Paper No. 13
Presentation Time: 4:35 PM

"LARAMIDE STYLE" DEFORMATION CONTROLLED BY MIOCENE TO QUATERNARY COMPRESSIONAL INVERSION OF INHERITED BASEMENT FAULTS WEST OF THE ALPINE FAULT PLATE BOUNDARY (SOUTH ISLAND, NEW ZEALAND)


GHISETTI, Francesca, Geological Sciences, University of Canterbury, PB 4800, Christchurch, 8140, New Zealand and SIBSON, Richard H., Geology, University of Otago, PO Box 56, Dunedin, 9054, New Zealand, francesca.ghisetti@terrageologica.com

Tectonic activity in the South Island of New Zealand is dominated by the Alpine Fault component of the Australia-Pacific plate boundary. West of the Alpine Fault, the tectono-stratigraphic setting of the Australian crust is imprinted by a long deformation history, involving: (i) Paleozoc collision at the Gondwana margin; (ii) mid-Late Cretaceous rifting culminating with separation of the Zealandia continental mass from eastern Gondwana (90-60 Ma); (iii) propagation since 25 Ma of the transpressive, right-lateral Alpine Fault, and development of the collisional orogen of the Southern Alps.

Neogene deformation of the Australian crust is not consistent with simple flexural models against the collisional margin, because of the double vergence of folding and faulting, and the irregular time-space propagation of shortening and uplift from the inner to the outer zones, with complex evolution of syntectonic marine-terrestrial sedimentary basins, separated by basement uplifts.

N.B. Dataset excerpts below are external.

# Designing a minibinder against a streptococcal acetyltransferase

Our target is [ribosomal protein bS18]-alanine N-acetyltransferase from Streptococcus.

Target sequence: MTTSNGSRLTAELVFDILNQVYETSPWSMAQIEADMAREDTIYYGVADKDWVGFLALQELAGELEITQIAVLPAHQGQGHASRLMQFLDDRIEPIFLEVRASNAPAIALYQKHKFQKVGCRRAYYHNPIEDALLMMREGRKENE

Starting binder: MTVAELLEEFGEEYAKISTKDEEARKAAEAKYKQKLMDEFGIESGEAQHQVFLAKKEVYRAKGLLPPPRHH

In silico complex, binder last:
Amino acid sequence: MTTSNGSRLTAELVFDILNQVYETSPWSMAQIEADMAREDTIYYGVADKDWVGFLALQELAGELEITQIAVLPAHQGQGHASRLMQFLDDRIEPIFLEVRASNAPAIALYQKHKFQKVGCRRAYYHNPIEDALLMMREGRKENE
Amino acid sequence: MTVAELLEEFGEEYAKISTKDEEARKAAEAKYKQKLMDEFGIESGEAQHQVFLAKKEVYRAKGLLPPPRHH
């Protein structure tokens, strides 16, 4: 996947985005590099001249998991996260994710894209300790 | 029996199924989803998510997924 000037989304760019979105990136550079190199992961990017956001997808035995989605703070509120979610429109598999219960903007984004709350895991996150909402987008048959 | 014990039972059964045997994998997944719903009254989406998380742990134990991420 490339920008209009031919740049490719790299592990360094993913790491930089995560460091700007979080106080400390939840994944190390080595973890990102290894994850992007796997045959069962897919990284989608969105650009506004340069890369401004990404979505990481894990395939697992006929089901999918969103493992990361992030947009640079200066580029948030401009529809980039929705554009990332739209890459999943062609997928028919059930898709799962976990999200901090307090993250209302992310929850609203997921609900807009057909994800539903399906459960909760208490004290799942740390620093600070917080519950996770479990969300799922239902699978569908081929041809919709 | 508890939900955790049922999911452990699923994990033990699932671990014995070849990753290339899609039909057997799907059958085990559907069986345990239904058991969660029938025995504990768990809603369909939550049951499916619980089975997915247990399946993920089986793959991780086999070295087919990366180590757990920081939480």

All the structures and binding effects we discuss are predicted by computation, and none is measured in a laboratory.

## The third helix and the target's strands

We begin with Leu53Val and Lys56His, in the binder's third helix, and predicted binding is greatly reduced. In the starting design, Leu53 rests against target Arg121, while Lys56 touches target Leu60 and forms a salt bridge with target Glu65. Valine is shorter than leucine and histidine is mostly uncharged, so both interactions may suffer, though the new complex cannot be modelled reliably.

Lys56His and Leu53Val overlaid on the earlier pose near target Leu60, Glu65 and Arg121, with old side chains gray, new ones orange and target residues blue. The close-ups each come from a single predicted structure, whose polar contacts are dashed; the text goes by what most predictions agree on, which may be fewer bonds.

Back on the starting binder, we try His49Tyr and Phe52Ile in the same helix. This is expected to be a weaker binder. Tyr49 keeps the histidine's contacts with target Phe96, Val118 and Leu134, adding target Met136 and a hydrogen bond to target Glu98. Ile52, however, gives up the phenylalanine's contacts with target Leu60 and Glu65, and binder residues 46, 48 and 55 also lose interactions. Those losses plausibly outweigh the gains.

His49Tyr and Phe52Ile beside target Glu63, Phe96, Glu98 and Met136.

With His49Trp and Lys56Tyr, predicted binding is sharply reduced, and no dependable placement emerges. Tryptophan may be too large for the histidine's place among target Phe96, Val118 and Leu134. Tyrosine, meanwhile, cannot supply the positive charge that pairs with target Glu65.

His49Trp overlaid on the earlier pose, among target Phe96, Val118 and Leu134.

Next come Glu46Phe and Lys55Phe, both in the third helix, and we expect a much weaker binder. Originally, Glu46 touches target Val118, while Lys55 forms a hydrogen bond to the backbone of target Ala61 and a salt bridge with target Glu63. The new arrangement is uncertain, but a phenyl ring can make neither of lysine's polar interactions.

We present a regional study integrating surface and subsurface data to provide a reconstruction of deformed Australian crust, recorded by the geometry of the top basement surface, chrono-stratigraphic transects, and restored and decompacted regional cross sections that constrain the vertical mobility within fault-bounded basins undergoing progressive shortening. Our reconstruction shows the role of inherited Late Cretaceous conjugate normal faults that were reactivated in compression, controlling several km of relief between antiformal basement pop-ups bounded by steep reverse faults and synformal depressions hosting syntectonic sequences up to 6-8 km thick. Some faults already breached through the top basement during the extensional phases, whereas others propagated from deeper levels of the basement, through splays that control folding of the sedimentary cover. Currently active faults comprise sets of newly-forming blind reverse faults at the base of the seismogenic crust that propagate upsection exploiting the inherited extensional fault fabric.

The resulting geometry resembles “Laramide style” deformation and controls short-wavelength, irregular undulation of the top basement surface, disrupting the regional trends of uplift and progressive migration of foreland basins from the inner to the outer zones.